L’ARCP a demandé hier au préfet l’organisation d’une table ronde avec toutes les forces vives de La Réunion pour proposer des solutions spécifiques à l’urgence sociale. Une manifestation est prévue le 15 octobre au siège du Pôle emploi.

À situation exceptionnelle, mesure exceptionnelle. Hier, l’Alliance des Réunionnais contre la pauvreté (ARCP) est allée demander au préfet d’organiser en urgence une table ronde pour proposer des solutions spécifiques à la situation sociale de l’île. Elle sollicite par ailleurs l’intervention du préfet auprès de l’État pour que « l’état de catastrophe social » soit reconnu et suivi de mesures adéquates. Pour montrer sa détermination, l’ARCP organise une manifestation le 15 octobre au siège social du Pôle emploi (Centre d’affaires Cadjee) à 9 heures.
Conseil régional, Conseil général, communes, parlementaires, syndicats, associations… Pour l’ARCP, les forces vives de La Réunion doivent s’unir afin de proposer des solutions à l’urgence sociale, face à un État qui ne prend pas la mesure de la situation. « Nous devons arriver à nous entendre sur l’essentiel, prendre en compte la situation de pauvreté qui grandit », affirme Jean-Hugues Ratenon.

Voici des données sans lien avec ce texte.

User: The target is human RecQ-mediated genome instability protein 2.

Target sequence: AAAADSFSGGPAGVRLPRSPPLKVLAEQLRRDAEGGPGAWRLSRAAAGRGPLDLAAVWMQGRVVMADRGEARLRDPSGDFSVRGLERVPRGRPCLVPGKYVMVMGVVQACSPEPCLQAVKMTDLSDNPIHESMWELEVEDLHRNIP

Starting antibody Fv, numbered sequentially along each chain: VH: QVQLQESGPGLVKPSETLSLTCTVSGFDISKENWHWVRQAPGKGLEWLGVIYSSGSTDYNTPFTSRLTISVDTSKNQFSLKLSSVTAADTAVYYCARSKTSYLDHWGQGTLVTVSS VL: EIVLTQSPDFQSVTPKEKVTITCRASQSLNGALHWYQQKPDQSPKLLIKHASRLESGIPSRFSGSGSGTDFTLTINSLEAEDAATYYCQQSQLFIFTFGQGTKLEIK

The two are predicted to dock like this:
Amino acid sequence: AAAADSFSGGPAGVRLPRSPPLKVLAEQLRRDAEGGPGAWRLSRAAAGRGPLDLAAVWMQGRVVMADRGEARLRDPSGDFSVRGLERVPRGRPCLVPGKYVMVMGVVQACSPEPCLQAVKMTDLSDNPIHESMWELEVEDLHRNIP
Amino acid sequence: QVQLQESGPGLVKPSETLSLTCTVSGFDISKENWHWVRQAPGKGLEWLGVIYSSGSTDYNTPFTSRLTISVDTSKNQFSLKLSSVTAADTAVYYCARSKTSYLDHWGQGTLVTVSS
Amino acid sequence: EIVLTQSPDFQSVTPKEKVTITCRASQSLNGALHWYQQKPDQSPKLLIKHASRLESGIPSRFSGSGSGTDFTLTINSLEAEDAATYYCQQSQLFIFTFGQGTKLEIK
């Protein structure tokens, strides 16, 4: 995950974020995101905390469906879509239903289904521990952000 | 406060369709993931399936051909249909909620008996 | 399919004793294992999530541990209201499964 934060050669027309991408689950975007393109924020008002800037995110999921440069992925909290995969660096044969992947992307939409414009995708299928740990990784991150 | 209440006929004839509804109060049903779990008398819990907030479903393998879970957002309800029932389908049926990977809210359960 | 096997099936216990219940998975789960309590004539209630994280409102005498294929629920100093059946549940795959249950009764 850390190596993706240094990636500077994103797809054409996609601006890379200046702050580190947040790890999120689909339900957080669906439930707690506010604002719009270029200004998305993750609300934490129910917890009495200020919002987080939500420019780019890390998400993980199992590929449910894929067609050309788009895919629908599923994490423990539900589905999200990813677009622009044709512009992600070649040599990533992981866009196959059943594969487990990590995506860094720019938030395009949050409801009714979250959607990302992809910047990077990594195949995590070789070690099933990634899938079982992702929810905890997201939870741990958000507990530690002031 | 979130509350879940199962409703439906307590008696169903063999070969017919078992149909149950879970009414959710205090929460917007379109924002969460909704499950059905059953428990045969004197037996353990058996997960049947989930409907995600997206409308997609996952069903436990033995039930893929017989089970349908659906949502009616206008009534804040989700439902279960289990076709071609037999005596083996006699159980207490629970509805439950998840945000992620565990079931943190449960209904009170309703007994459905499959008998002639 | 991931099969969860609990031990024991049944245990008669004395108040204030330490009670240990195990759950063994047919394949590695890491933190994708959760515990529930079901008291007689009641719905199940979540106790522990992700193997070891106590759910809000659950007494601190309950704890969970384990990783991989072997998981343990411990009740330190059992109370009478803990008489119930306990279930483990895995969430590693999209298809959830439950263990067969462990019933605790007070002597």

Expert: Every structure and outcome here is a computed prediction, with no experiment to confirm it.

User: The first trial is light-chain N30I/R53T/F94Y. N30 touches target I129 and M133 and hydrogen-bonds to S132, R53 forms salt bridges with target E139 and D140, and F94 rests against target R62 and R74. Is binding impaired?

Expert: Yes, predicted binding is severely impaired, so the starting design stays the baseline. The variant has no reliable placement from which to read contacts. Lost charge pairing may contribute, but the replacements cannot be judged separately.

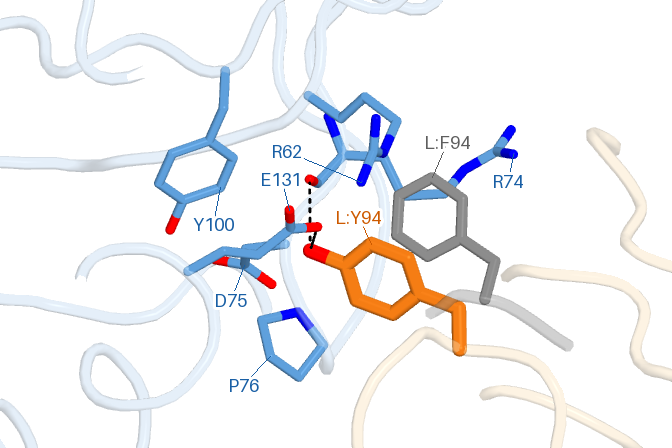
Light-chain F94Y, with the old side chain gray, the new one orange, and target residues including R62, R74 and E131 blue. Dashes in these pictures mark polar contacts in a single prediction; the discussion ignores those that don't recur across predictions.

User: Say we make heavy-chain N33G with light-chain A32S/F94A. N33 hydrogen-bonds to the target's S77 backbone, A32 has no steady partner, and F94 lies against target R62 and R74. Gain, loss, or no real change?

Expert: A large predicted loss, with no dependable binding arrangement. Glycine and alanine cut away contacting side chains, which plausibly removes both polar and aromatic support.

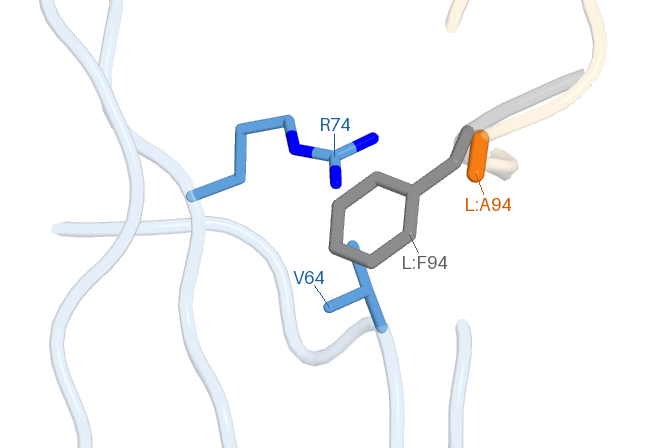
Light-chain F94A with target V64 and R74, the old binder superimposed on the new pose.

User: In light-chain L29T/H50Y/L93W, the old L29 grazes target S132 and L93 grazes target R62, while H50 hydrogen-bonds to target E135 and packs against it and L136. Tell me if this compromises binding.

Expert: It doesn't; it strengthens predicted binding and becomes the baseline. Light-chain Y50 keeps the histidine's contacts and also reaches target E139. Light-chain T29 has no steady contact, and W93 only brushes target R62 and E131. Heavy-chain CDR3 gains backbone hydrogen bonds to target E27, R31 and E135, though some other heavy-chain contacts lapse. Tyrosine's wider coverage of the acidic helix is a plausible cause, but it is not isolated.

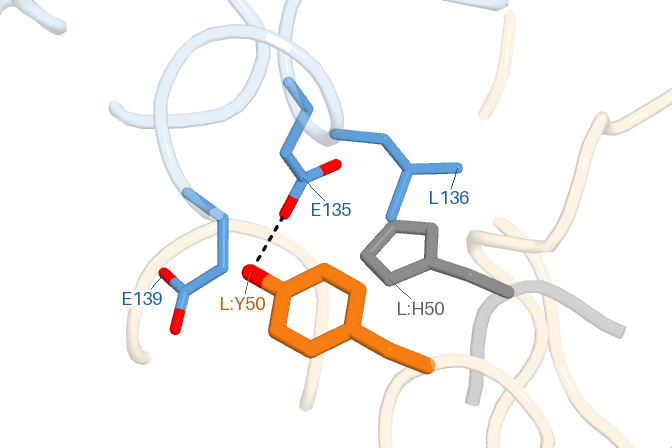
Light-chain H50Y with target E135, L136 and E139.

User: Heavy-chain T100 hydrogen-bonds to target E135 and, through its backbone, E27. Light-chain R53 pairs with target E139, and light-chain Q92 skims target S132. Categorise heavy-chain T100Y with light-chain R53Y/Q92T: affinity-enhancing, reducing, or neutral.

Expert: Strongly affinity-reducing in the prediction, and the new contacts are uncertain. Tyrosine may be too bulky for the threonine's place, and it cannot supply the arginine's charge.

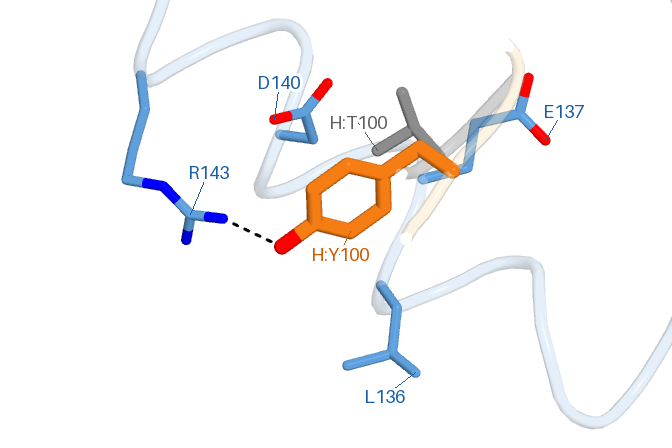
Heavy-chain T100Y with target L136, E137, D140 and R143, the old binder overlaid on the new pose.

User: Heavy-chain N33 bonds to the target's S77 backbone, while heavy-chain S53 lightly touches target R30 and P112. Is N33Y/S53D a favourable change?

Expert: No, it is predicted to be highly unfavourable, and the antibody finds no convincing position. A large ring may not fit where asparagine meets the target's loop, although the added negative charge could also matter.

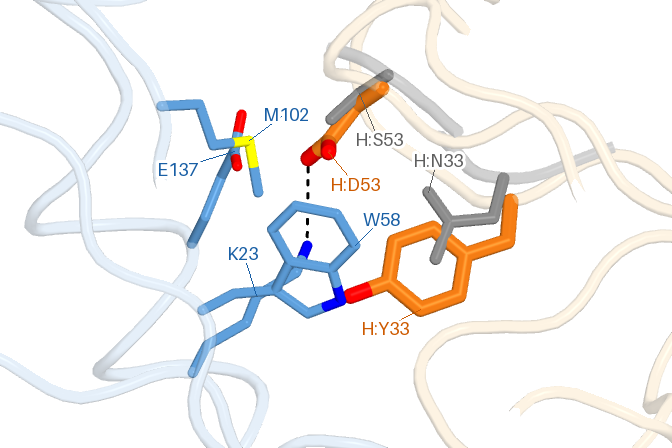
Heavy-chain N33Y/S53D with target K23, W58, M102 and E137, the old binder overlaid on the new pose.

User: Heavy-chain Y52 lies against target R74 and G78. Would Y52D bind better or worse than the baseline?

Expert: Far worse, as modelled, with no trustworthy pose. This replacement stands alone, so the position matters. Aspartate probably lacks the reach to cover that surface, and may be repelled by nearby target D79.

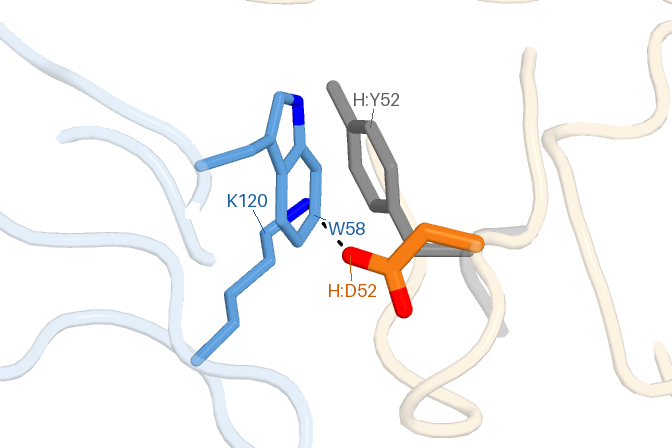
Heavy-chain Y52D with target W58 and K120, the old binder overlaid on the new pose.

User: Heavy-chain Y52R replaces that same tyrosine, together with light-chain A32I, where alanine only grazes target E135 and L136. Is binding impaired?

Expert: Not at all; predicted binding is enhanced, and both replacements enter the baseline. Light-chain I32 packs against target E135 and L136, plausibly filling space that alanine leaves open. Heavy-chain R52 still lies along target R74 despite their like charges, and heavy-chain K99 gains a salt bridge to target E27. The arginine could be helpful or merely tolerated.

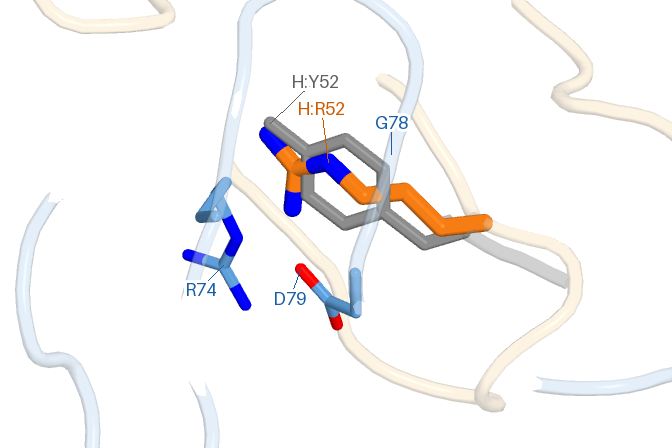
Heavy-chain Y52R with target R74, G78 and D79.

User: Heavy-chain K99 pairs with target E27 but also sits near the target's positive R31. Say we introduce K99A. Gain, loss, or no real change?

Les pauvres payent la crise

Suite à l’assemblée populaire du 29 août dernier, l’ARCP a pris le pouls de la population dans les quartiers. « Il se dégage de ses consultations, une inquiétude grandissante et un manque total de visibilité pour l’avenir », indique Jean-Hugues Ratenon. L’ARCP voudrait que cette réalité humaine soit prise en compte. Cette réalité que les chiffres du Pôle emploi ne cachent pas. Le nombre de chômeurs a explosé de 47%. 74.990 demandeurs d’emploi en 2008, 110.140 aujourd’hui. Jean-Hugues Ratenon ajoute : « les budgets des CCAS sont en hausse, les colis alimentaires aussi ». Nadia Tancourt s’inquiète des 27.000 demandes de logements sociaux en souffrance, de la promiscuité des familles.
Pour l’ARCP, « le pire est devant nous ». Éric Parlier dénonce le rabot fiscal du gouvernement et les conséquences sur les emplois à domicile et ceux du photovoltaïque ; l’augmentation des frais de santé avec la baisse du remboursement des médicaments, la taxation de la téléphonie ; la loi de finances du budget 2011 qui porte un coup à la « solidarité ». « Le gouvernement est en train de faire payer aux plus pauvres la crise, alors qu’un pauvre à La Réunion est trois fois plus pauvre qu’en métropole », conclut-il.